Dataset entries
========================

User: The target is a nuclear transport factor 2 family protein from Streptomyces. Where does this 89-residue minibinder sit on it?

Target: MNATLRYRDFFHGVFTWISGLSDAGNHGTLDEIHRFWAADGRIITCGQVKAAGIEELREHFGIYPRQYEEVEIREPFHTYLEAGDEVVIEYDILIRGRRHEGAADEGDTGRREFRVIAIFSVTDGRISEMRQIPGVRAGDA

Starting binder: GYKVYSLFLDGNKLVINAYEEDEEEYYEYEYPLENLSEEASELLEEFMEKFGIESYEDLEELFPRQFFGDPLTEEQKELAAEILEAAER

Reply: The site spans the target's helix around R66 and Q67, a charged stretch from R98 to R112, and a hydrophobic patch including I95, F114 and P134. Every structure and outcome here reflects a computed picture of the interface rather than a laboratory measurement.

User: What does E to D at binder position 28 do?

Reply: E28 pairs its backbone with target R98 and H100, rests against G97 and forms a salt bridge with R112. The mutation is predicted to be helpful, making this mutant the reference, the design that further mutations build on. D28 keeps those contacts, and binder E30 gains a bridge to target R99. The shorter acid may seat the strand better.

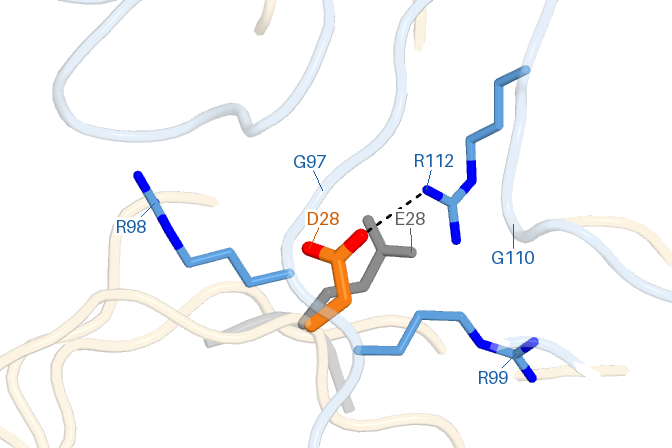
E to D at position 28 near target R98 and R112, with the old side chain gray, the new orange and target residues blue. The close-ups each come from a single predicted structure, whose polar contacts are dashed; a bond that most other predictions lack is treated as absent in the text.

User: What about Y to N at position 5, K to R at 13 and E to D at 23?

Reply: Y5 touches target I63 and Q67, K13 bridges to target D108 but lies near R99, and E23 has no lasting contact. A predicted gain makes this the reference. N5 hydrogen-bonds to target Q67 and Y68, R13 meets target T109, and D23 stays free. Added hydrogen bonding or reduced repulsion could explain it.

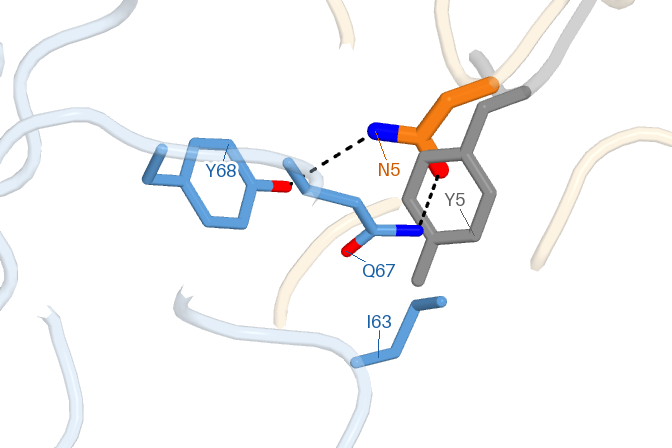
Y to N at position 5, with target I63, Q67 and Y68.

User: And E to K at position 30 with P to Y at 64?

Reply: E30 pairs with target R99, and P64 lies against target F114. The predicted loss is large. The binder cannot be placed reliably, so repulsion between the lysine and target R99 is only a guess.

========================

Where the word "What" shows up in a line of the entries above, copy that line.

User: What does E to D at binder position 28 do?
User: What about Y to N at position 5, K to R at 13 and E to D at 23?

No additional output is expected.